The whole thing was surreal. I knew that the Grammy Foundation was very supportive of music education but didn’t realize the extent to which they are involved. They flew my wife and me out to LA. They also flew Dr. Todd Roberts, NCSSM Chancellor out later in the week. Carol and I were in LA for a week. We attended various Grammy Music Education events, as well as media events. Highlights included the “MusiCares person-of-the-year” event. This year’s recipient was Lionel Richie and of course, the Grammy Red Carpet, awards pre-show and the televised event Monday evening were very exciting.

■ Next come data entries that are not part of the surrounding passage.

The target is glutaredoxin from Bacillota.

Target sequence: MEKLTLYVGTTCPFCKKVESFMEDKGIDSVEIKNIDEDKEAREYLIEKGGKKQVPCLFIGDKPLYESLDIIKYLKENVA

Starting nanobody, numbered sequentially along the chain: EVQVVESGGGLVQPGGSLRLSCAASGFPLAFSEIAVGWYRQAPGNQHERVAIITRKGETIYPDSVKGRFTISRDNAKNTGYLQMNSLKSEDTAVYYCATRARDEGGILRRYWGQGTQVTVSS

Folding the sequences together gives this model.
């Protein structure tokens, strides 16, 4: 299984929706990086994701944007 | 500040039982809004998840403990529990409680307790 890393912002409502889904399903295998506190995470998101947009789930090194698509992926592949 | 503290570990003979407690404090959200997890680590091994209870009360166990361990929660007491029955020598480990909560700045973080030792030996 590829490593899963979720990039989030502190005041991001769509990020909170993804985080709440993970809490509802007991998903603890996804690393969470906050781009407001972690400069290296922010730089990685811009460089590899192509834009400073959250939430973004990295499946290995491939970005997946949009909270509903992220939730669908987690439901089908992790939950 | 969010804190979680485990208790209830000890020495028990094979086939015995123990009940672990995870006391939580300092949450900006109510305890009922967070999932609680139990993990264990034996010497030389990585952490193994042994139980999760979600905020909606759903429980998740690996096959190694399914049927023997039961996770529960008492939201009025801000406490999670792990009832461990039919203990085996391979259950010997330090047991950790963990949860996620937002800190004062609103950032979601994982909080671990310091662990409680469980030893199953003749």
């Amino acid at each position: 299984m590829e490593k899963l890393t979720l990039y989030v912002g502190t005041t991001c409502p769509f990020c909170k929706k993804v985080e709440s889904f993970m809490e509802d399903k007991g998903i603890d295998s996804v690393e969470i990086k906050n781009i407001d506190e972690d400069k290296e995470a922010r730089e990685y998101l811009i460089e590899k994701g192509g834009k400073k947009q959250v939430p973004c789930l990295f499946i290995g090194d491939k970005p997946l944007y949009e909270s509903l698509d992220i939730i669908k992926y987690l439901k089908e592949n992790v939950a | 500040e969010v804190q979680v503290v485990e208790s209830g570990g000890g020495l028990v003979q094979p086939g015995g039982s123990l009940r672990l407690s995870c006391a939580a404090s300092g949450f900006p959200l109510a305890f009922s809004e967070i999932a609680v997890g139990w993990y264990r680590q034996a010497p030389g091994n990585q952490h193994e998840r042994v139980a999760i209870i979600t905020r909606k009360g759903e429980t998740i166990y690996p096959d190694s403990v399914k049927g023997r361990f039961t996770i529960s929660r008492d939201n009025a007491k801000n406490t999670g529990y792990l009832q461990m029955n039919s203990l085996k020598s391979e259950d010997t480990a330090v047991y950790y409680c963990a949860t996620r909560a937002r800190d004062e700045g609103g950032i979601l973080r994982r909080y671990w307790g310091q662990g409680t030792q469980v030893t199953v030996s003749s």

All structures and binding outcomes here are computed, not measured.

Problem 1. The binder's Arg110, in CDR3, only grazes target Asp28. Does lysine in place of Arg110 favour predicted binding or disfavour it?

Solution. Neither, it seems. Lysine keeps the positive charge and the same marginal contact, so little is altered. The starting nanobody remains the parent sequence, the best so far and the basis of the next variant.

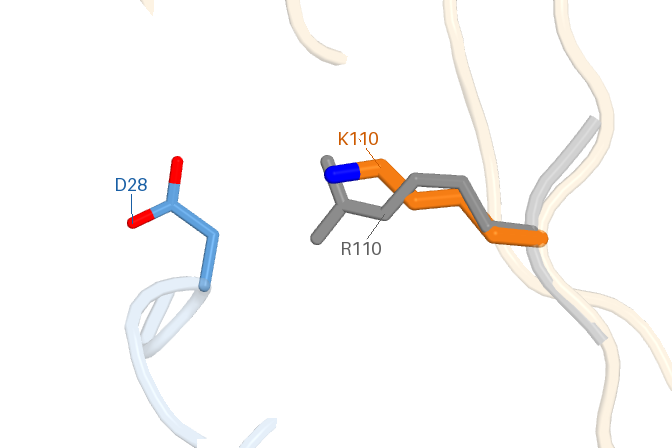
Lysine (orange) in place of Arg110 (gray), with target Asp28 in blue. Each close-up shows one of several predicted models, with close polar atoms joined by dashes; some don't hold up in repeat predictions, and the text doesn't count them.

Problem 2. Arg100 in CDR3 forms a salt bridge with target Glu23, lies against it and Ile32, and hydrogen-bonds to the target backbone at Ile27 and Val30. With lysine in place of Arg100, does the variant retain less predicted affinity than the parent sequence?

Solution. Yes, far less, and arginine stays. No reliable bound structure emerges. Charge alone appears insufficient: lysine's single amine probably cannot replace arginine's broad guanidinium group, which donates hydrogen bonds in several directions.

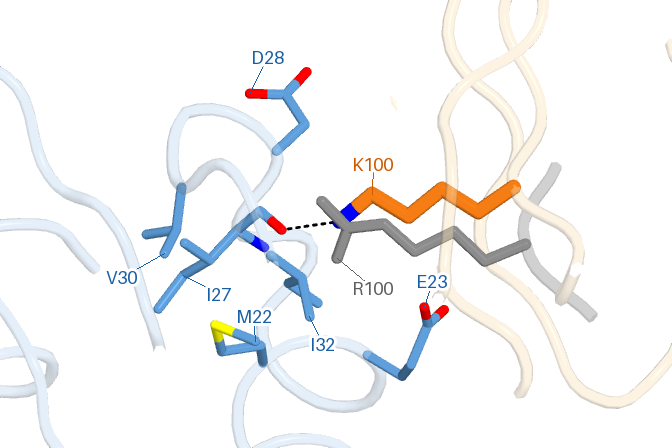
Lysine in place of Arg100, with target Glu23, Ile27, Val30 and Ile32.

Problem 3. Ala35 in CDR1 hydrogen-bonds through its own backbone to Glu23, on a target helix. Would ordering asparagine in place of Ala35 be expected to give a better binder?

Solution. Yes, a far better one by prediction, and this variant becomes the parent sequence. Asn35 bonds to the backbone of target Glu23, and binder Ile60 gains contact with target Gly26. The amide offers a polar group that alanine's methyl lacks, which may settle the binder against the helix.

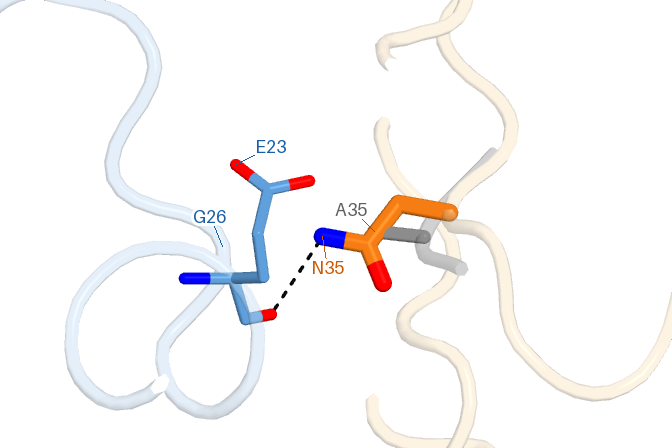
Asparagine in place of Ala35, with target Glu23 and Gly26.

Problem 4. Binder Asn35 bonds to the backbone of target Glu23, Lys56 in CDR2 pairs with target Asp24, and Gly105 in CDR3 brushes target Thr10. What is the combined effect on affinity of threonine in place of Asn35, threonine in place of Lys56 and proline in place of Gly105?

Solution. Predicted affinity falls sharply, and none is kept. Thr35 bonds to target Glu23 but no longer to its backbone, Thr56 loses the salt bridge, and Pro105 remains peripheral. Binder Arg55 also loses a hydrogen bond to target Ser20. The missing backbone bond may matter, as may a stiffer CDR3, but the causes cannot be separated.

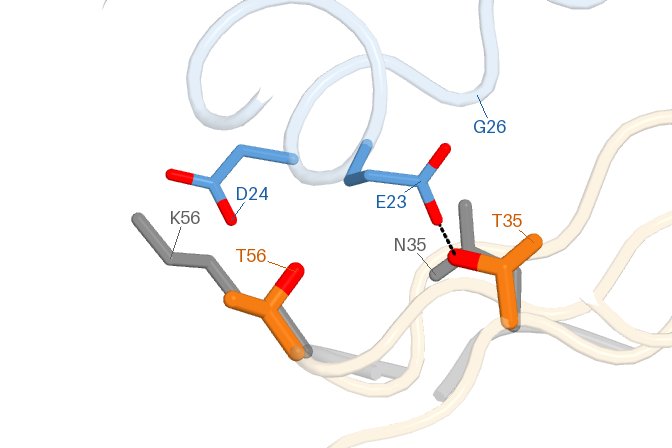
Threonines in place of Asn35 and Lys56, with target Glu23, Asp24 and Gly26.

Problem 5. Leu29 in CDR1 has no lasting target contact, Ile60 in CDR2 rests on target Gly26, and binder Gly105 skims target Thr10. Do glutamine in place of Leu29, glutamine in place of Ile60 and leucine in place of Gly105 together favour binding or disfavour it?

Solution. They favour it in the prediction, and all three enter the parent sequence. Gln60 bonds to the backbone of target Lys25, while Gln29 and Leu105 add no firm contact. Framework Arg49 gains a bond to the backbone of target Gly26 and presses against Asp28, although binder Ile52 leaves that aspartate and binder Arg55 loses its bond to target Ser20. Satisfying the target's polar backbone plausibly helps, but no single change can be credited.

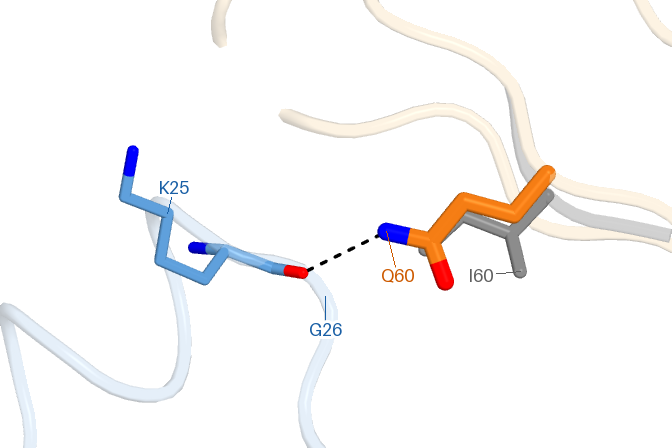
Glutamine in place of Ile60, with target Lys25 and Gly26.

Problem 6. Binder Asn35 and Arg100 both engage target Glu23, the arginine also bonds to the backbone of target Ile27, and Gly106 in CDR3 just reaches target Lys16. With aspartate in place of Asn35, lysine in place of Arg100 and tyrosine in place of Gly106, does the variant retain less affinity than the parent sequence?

Monday night was incredible. We were in the fourth row and everybody was so kind and thanked us for being music teachers or had a story to tell about their music teacher. Right before the event started, Ryan Seacrest sat in front of us. I introduced myself and said hi. I thanked him for Tweeting congratulations to me earlier and told him that my students now thought I was cool because he had Tweeted my name. It was at this time that I learned that he would be the person to recognize me from the stage. Gary Sinise was sitting beside my wife Carol. After he spoke, we thanked him for recognizing the men and women in the military. He said it’s really meaningful to him and he recognizes service members whenever he has the chance. We have lots of people in our family who have served, so that was especially meaningful. He was very nice and we were honored to meet him.
To our right were the Pentatonics. We had a conversation with them and found out that several of them were in their high school music program together. They were really excited just like us – almost star struck because they were getting to sing with Stevie Wonder and were having a great time themselves. Luke Bryant was near us and so was Beck. Meghan Trainor, Chris Stapleton, John Legend and Lady Gaga were seated in our row. They were all excited and celebrating music.
Why did you become board certified?
One of the biggest reasons originally was – in North Carolina it’s a significant pay raise. A lot of North Carolina teachers look at it initially for that reason. The raise is larger than a Master’s degree. Obviously, North Carolina values having the certification. Once I looked at the process and went through the process, I discovered that it’s a great way for teachers to reflect on what they’re doing. Do I need to do anything differently? Can I improve my practice? Doing the recordings to create the portfolio – that camera doesn’t lie to you – it’s brutally honest in a lot of ways. I know that once I got into the process, I saw that made me a better educator.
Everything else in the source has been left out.